WOPD: Stakeholders still seek clarification on key issues
By Theresa Flaherty, Managing Editor
Updated Fri February 7, 2014
BALTIMORE - CMS began enforcing the written order prior to delivery (WOPD) requirement on Jan. 1, and providers, for the most part, say they're on top if it.
“We started moving ahead with that last July because we knew it was coming,” said Carter Fuller, vice president of business development for Chattanooga, Tenn.-based Professional Respiratory and Medical. “It was all about educating out in the community and getting in front of it.”

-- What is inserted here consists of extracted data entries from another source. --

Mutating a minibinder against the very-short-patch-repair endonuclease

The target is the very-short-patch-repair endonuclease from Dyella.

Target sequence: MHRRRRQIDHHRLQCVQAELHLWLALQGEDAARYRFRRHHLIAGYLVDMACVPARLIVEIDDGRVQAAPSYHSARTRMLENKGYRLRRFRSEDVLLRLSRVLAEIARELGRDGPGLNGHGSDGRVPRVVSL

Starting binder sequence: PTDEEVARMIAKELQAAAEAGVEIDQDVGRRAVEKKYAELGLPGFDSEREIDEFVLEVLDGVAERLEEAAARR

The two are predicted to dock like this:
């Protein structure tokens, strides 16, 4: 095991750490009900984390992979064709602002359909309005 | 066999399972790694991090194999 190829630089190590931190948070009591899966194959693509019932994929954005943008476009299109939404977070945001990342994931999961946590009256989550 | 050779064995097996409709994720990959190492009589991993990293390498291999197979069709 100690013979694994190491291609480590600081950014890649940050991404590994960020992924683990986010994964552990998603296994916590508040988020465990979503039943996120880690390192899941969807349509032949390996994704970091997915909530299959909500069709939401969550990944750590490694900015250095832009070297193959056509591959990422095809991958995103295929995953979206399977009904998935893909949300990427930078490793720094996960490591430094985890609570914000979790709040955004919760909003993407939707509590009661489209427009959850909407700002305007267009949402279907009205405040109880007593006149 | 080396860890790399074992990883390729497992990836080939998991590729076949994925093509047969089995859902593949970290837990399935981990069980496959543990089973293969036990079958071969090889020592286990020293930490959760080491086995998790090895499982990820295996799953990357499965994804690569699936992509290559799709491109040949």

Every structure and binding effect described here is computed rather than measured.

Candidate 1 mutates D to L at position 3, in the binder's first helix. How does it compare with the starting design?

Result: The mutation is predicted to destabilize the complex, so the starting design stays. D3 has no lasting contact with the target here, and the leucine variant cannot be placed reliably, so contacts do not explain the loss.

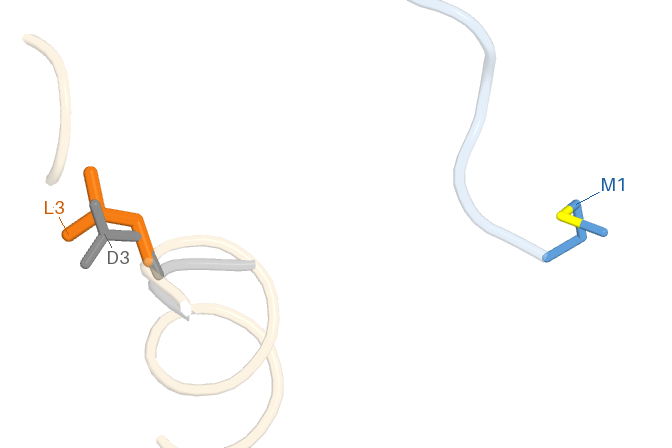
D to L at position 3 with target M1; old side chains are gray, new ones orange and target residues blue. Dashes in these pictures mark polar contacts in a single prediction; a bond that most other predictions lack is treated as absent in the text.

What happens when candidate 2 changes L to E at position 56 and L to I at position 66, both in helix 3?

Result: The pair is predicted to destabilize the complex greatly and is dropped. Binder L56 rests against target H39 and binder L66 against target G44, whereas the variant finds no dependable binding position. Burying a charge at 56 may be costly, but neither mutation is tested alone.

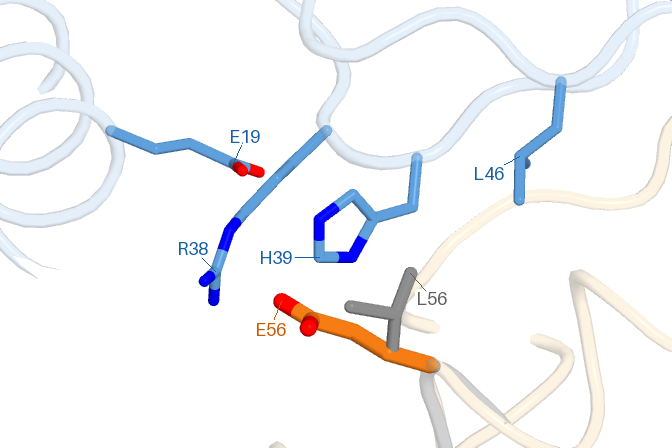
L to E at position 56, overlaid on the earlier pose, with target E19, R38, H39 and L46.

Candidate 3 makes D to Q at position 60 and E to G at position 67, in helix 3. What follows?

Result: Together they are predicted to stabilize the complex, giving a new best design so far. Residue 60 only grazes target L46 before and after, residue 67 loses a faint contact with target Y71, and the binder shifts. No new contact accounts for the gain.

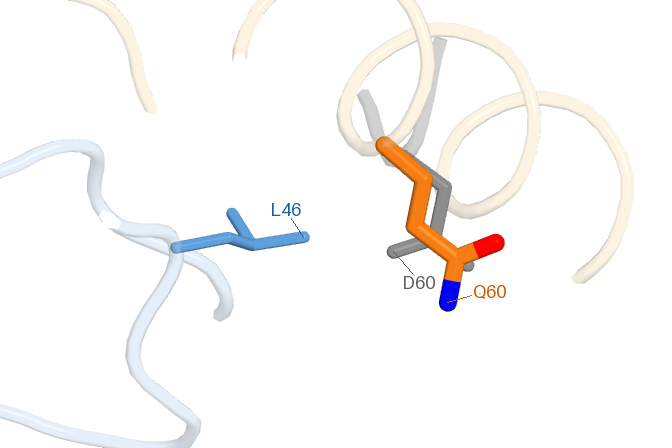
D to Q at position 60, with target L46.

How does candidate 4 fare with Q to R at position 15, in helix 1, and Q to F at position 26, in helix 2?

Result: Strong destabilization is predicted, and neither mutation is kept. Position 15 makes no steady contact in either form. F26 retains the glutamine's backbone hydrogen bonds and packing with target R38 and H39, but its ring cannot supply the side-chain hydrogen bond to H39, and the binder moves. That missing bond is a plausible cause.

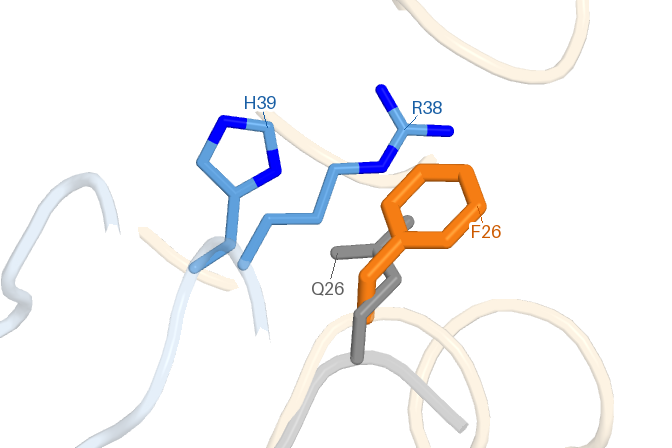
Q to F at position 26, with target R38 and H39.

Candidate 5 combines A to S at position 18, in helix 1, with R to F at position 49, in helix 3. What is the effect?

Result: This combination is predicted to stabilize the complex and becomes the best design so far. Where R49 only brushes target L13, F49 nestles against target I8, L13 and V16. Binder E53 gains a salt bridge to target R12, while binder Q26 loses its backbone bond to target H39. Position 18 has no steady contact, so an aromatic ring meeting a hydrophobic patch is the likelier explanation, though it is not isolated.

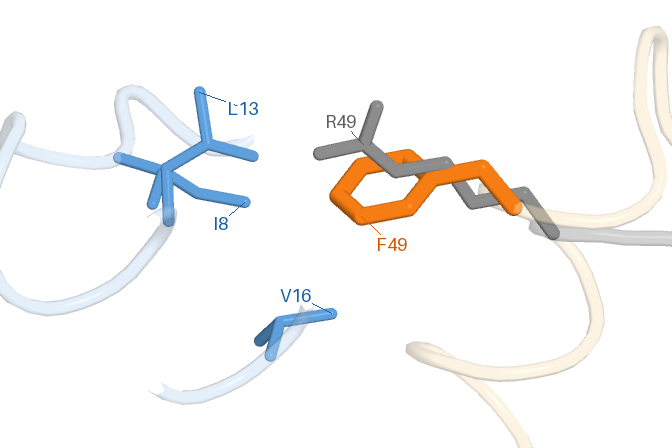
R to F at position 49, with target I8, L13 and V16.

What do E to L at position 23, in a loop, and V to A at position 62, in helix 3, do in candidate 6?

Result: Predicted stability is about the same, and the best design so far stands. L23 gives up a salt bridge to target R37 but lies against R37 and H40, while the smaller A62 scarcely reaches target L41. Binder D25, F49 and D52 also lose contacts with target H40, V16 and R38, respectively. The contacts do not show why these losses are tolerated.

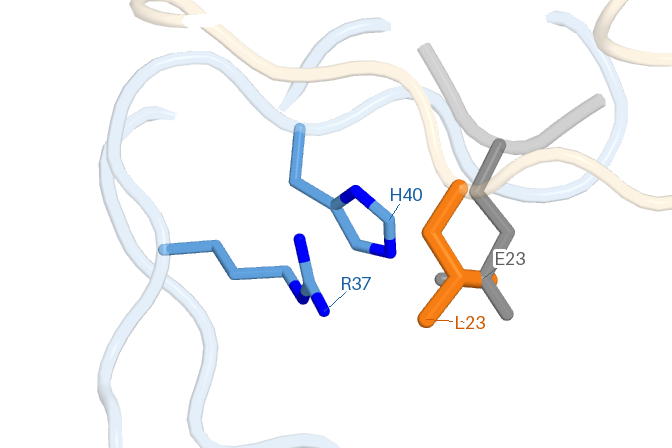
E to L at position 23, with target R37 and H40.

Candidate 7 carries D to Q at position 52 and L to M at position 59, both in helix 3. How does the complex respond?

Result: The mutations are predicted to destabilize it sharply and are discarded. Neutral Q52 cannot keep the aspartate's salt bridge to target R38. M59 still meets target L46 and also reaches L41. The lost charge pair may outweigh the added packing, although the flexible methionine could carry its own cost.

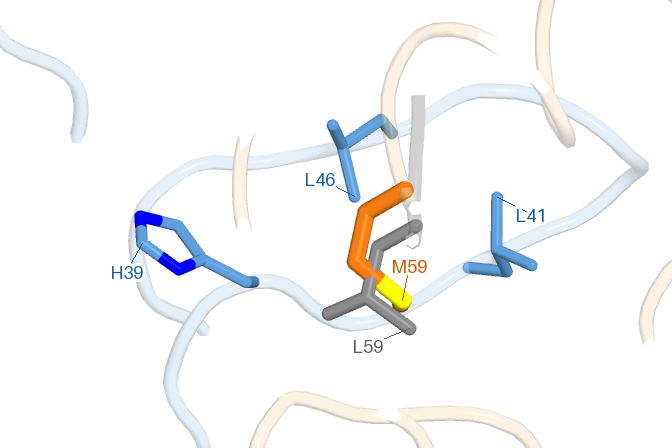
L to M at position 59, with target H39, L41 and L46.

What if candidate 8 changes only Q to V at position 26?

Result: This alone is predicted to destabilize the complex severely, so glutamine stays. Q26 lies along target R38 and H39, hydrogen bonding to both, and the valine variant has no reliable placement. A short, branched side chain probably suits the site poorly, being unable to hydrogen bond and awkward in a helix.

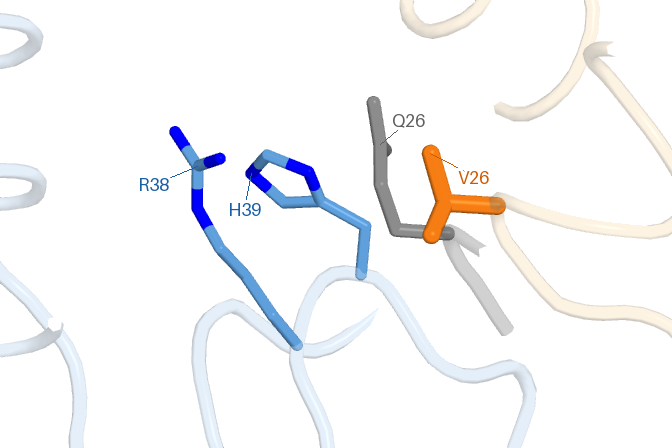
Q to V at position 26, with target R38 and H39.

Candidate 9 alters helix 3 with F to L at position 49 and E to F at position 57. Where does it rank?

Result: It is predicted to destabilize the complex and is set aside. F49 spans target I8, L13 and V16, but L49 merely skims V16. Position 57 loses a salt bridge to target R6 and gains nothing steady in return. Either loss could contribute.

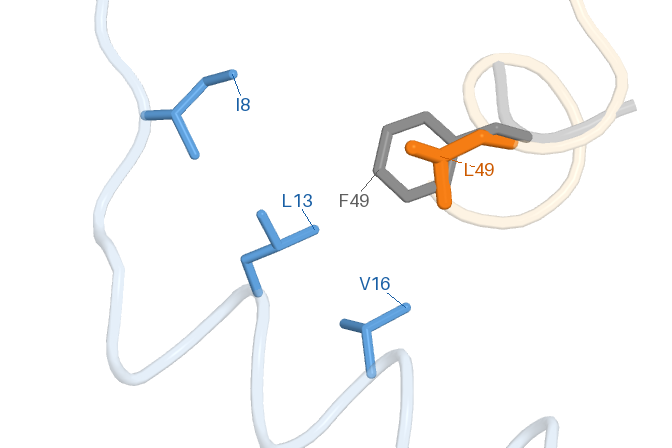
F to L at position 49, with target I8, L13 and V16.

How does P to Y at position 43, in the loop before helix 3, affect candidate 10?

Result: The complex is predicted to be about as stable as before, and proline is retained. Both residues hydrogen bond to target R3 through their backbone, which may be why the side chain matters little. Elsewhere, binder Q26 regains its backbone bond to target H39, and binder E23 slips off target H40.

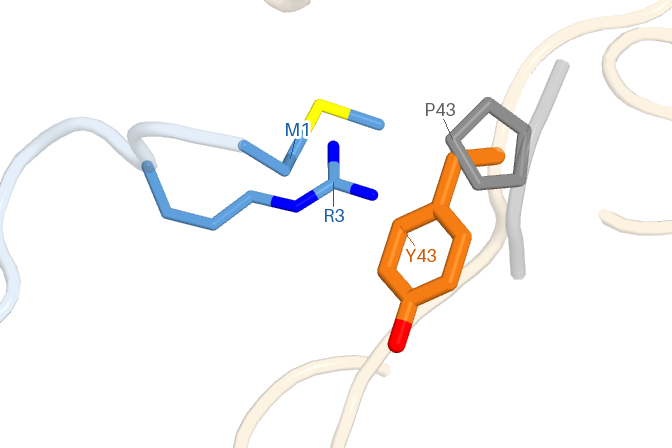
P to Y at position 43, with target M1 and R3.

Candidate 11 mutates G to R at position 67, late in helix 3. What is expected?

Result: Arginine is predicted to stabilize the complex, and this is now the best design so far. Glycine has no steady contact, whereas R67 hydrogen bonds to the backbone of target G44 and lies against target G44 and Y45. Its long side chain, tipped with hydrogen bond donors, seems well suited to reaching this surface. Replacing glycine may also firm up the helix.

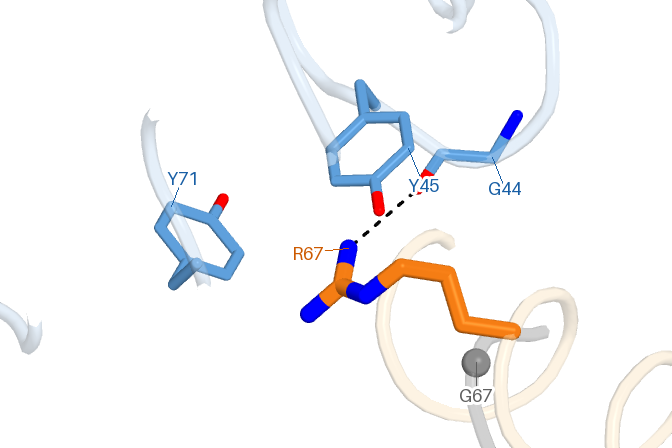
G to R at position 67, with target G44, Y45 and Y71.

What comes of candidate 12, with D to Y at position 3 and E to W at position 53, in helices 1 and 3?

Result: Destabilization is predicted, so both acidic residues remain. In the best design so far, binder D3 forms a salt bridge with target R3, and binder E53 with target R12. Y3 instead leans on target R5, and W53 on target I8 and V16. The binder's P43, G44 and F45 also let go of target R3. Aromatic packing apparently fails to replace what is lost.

CMS in December announced that it would begin enforcing the WOPD requirement, part of CMS's face-to-face rule, on Jan. 1. The agency has twice delayed enforcement of the face-to-face rule to give providers more time to establish processes, but it expects to enforce the rule some time in 2014.
A major motivating factor in getting onboard with the WOPD requirement: audits. Gone are the days of providers fearing they will lose referrals to a competitor who isn't asking for lots of documentation.
“For the most part, everybody's singing the same story,” said Doug Coleman, CEO of Major Medical Supply in Fort Collins, Colo. “Because of audits, people are more quick to adapt to following the rules.”
Providers may be on top of things, but AAHomecare still seeks clarification from CMS on several issues. Chief among those: If the WOPD, which has far more elements than a dispensing order, is missing a piece of information like the physician's NPI number and it's not caught until after the equipment is delivered, does the provider have any recourse to fix it?
“It doesn't make any sense that if I deliver a bed and there's something wrong with the order, then the patient has to pay for the entire rental or another provider has to come in,” said Kim Brummett, the association's senior director of regulatory affairs. “If you've already delivered it, you can't fix the WOPD.”
As to the upcoming enforcement of the face-to-face rule, it's anyone's guess how smoothly that will go. One lingering concern is that, although nurse practitioners and physician assistants (PAs) may perform the face-to-face exam, only a physician can sign off on it. That could create access issues, particularly in rural areas, say providers.
“There's not enough doctors at our rural health clinic to see all the people, so we've got nurse practitioners and PAs seeing patients,” said Glenn Steinke, owner of Airway Medical in Bishop, Calif.